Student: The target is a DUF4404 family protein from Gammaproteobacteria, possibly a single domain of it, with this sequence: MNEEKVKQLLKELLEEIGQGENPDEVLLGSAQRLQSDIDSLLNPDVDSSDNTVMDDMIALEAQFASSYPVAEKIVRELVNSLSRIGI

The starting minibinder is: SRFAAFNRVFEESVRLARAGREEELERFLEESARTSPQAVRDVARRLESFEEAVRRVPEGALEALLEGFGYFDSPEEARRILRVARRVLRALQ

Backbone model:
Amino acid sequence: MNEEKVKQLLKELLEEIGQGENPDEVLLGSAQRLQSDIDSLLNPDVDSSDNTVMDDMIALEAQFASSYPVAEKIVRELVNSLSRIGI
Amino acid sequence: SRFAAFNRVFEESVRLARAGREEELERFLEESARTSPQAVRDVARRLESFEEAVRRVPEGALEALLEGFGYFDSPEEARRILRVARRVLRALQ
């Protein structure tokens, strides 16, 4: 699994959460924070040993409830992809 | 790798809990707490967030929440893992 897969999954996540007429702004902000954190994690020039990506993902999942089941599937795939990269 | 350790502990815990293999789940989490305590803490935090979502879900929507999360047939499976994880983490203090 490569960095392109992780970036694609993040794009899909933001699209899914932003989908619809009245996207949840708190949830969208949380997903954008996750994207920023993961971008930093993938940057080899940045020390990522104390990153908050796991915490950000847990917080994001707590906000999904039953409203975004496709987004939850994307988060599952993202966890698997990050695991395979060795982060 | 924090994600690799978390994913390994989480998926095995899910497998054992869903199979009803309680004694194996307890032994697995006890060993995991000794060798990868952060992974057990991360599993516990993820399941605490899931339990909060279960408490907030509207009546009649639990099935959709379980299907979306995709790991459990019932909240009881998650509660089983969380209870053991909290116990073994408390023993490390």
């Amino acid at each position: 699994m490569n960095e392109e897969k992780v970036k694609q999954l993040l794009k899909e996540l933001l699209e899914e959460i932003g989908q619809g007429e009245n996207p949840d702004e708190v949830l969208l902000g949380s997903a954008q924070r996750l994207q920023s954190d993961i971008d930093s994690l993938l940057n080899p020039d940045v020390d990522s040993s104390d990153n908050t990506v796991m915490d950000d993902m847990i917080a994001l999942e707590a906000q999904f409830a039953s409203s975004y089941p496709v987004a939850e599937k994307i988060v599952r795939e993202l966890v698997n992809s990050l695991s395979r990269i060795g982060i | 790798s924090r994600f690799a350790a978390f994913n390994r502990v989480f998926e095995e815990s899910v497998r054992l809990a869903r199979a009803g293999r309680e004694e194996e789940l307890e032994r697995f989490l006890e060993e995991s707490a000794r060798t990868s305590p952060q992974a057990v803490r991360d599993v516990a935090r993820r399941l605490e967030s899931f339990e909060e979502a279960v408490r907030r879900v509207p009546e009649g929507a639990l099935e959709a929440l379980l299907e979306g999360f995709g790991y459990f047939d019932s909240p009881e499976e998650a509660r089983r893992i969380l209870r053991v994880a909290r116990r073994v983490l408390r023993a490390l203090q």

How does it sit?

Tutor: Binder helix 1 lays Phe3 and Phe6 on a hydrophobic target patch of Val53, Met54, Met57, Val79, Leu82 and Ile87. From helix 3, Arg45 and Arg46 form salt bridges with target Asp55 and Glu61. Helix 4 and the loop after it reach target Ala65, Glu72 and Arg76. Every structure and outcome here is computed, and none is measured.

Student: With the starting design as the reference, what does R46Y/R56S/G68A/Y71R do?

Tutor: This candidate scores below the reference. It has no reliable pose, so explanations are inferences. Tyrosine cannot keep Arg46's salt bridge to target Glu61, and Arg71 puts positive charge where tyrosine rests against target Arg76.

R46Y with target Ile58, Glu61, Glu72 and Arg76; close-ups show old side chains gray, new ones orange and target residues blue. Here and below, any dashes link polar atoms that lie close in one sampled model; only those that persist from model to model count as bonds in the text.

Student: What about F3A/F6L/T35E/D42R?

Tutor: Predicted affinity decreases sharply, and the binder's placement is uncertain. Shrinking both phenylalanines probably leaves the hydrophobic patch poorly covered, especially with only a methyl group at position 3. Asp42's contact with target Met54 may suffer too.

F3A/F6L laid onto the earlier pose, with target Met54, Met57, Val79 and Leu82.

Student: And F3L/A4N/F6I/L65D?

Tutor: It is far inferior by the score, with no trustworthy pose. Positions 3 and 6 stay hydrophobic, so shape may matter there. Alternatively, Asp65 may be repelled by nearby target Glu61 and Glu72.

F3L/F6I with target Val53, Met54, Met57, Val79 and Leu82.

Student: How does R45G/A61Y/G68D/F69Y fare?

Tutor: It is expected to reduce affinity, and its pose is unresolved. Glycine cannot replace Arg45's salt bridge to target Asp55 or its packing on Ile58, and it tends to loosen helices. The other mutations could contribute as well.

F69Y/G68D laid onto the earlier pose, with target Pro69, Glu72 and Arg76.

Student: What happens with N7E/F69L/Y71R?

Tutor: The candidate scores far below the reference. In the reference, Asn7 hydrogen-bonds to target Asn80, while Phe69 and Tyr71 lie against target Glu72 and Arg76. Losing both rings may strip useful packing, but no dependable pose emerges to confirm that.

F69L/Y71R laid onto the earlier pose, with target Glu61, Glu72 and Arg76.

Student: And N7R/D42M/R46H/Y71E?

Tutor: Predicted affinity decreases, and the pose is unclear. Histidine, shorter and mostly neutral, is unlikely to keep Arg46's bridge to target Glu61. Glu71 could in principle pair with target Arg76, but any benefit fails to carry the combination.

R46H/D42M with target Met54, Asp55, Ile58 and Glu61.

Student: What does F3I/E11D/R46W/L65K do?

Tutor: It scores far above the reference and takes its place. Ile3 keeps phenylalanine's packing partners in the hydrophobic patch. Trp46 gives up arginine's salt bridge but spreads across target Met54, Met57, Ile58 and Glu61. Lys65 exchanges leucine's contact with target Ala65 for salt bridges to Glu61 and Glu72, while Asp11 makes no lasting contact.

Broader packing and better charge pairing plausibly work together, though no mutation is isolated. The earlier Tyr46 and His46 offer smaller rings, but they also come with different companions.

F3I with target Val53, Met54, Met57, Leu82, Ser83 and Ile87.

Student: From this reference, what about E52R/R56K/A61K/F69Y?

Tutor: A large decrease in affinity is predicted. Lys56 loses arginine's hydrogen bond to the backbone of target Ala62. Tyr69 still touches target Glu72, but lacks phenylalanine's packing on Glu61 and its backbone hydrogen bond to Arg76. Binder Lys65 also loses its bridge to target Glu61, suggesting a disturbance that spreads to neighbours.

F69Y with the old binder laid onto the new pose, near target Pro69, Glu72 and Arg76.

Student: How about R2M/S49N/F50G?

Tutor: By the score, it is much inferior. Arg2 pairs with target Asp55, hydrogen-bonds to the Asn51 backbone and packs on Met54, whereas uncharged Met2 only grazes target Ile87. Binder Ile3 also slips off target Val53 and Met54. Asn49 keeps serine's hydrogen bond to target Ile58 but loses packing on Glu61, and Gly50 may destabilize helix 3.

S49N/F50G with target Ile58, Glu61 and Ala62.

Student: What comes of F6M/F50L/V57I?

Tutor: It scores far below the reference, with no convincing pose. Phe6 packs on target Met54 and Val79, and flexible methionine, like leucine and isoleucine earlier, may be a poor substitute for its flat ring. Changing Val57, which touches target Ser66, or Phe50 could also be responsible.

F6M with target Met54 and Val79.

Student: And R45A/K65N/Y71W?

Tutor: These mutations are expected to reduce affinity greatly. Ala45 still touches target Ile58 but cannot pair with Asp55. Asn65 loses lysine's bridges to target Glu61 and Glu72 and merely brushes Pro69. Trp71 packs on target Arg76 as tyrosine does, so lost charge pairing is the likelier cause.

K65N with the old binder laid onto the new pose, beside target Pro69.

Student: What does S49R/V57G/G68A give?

────────────────────────────────────────

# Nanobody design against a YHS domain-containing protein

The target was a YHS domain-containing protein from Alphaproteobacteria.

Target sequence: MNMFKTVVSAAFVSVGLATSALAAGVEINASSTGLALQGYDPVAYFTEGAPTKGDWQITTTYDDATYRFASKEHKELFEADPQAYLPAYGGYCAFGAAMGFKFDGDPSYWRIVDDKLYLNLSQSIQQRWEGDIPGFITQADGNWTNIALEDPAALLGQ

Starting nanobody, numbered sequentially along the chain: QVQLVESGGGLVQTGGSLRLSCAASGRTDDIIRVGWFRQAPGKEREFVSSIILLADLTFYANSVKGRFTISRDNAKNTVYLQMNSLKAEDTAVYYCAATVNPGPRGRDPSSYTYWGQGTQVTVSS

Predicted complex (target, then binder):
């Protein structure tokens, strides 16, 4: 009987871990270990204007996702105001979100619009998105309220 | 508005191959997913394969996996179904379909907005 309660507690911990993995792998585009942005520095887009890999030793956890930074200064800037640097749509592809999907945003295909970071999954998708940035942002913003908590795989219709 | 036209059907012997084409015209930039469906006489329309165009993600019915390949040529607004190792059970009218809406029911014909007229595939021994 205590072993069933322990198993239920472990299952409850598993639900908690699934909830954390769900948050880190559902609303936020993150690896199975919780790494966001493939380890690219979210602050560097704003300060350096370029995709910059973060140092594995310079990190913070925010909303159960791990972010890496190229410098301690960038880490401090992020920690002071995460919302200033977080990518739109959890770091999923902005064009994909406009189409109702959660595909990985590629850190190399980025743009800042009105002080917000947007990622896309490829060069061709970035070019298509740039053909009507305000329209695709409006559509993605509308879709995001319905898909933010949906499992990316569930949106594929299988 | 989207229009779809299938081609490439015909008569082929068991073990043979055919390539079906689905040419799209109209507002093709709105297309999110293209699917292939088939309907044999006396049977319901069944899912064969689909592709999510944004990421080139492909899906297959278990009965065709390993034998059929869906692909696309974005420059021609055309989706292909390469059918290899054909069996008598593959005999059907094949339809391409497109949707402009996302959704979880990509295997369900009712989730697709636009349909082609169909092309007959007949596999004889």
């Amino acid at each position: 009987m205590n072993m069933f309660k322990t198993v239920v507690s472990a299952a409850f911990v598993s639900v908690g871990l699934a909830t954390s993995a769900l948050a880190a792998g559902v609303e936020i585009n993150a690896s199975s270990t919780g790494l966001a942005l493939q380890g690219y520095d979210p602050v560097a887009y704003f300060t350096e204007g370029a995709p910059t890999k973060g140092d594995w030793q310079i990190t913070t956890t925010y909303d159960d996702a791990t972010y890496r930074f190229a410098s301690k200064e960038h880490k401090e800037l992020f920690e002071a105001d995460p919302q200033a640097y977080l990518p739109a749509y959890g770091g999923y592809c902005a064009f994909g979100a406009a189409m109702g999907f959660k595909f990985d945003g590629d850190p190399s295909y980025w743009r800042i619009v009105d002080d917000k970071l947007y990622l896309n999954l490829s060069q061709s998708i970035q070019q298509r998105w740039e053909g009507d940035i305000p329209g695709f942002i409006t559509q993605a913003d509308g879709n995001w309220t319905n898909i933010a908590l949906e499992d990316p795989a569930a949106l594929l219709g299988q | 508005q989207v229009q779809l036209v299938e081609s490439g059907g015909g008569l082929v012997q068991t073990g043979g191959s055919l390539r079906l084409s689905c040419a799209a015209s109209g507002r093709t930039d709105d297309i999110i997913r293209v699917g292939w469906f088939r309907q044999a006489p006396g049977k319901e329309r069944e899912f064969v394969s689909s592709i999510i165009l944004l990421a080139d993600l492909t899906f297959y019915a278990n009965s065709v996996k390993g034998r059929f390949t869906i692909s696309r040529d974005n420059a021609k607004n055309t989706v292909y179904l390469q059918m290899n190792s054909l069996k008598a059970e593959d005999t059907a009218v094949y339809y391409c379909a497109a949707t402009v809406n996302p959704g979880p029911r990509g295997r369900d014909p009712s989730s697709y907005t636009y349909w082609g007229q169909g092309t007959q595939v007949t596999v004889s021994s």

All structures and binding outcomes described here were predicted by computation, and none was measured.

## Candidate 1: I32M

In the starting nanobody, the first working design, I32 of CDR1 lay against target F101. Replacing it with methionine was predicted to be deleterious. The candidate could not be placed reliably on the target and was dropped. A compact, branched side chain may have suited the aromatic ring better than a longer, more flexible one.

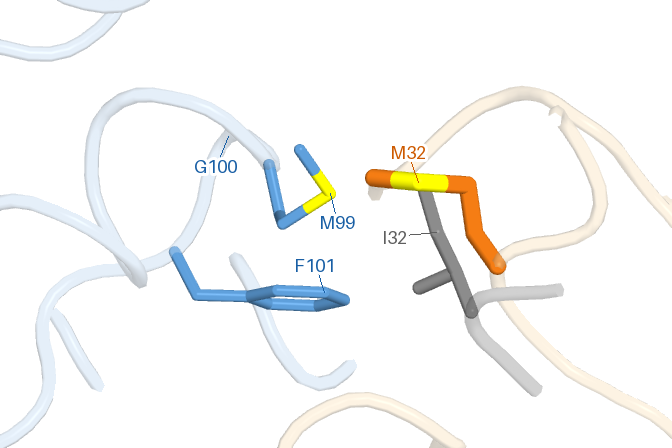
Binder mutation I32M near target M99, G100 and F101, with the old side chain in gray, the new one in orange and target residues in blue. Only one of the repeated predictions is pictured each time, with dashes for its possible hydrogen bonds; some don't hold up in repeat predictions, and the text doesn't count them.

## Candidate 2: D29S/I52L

────────────────────────────────────────

_Task statement_
From the line holding "All structures and" to the line holding "In the starting", inclusive, restate each line above exactly as written.

_Exercise response_
All structures and binding outcomes described here were predicted by computation, and none was measured.

## Candidate 1: I32M

In the starting nanobody, the first working design, I32 of CDR1 lay against target F101. Replacing it with methionine was predicted to be deleterious. The candidate could not be placed reliably on the target and was dropped. A compact, branched side chain may have suited the aromatic ring better than a longer, more flexible one.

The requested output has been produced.